2.4.2. ‘Not by tariff alone’: diverse models of infant industry promotion

As has been shown above, virtually all successful NDCs used infant industry protection during their catching-up periods. Of course, this does not allow us to conclude that such policies therefore automatically guarantee economic success. We know of too many examples from history and contemporary experience that contradict such a naive proposition. However, there is a remarkably persistent historical pattern, stretching from eighteenth-century Britain to late twentieth-century Korea, in which successful economic development was achieved through infant industry protection measures. This pattern is simply too strong to be dismissed as a fluke. Therefore, those who believe in the virtues of free trade and laissez-faire ITT policies for currently developing countries need to explain why they believe this historical pattern is no longer relevant (more on this in chapter 4).

Important as tariff protection may have been in the development of most NDCs, it was – I repeat – by no means the only, nor even necessarily the most important, policy tool used by these countries in promoting infant industries. There were many other tools, such as export subsidies, tariff rebates on inputs used for exports, conferring of monopoly rights, cartel arrangements, directed credits, investment planning, manpower planning, R&D supports and the promotion of institutions that allow public-private cooperation. Tariffs were not, and are not, the only policy tool available to a state intent on developing new industries or upgrading old ones. In some countries, such as Germany up to the late nineteenth century or Japan before the restoration of its tariff autonomy in 1911, tariff protection was not even the most important tool for infant industry promotion.

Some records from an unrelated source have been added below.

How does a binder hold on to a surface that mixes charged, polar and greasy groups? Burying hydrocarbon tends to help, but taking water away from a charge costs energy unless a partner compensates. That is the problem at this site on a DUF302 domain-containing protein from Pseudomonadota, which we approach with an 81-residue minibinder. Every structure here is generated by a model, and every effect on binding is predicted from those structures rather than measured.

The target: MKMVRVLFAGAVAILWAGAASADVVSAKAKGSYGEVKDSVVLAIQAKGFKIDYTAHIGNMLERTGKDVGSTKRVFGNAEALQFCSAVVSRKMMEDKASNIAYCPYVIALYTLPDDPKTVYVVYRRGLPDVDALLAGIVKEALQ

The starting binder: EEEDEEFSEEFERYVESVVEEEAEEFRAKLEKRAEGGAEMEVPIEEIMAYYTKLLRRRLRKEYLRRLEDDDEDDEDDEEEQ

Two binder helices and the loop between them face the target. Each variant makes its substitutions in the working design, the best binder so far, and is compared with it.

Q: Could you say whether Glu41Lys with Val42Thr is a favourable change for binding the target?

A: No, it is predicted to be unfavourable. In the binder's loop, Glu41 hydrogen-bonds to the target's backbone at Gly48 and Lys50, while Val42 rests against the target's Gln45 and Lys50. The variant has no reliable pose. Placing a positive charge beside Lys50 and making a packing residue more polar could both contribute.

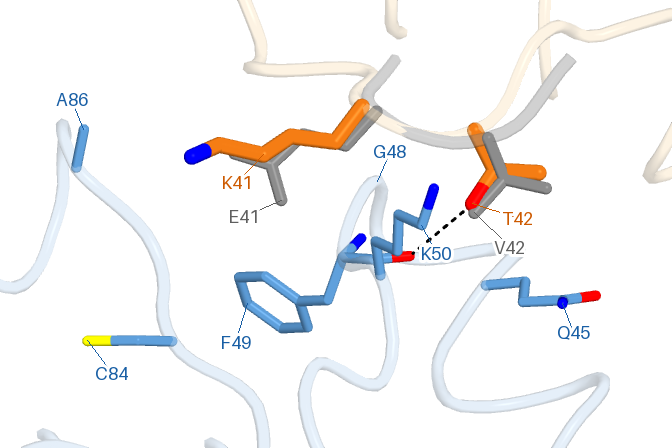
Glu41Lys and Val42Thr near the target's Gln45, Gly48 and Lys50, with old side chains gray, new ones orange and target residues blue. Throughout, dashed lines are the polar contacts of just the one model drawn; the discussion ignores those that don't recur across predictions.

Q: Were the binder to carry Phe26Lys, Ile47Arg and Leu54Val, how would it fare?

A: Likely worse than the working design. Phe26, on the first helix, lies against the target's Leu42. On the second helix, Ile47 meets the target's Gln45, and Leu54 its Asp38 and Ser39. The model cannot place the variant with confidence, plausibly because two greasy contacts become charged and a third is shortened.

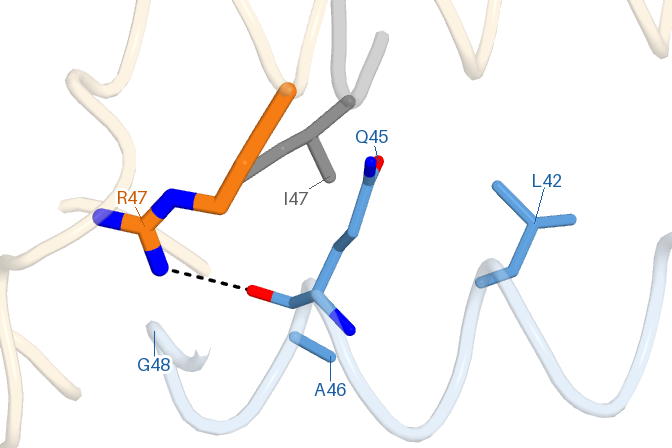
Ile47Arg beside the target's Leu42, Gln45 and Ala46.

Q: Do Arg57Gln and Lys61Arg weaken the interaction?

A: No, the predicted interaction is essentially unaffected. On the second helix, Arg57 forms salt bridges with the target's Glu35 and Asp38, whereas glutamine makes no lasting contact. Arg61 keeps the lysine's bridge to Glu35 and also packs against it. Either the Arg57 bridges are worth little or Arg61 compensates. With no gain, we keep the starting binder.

Indeed, there was a considerable degree of diversity among the NDCs in terms of their policy mix, depending on their objectives and the conditions they faced. For example, the USA used tariff protection more actively than Germany, but the German state played a much more extensive and direct role in infant industry promotion than its US counterpart. As another example, Sweden relied upon public-private joint activity schemes far more than, say, Britain did.

Thus, despite some remarkably strong historical patterns, there is also considerable diversity in the exact mix of policy tools used for industrial promotion across countries. This, in turn, implies that there is no ‘one- size-fits-all’ model for industrial development – only broad guiding principles and various examples from which to learn.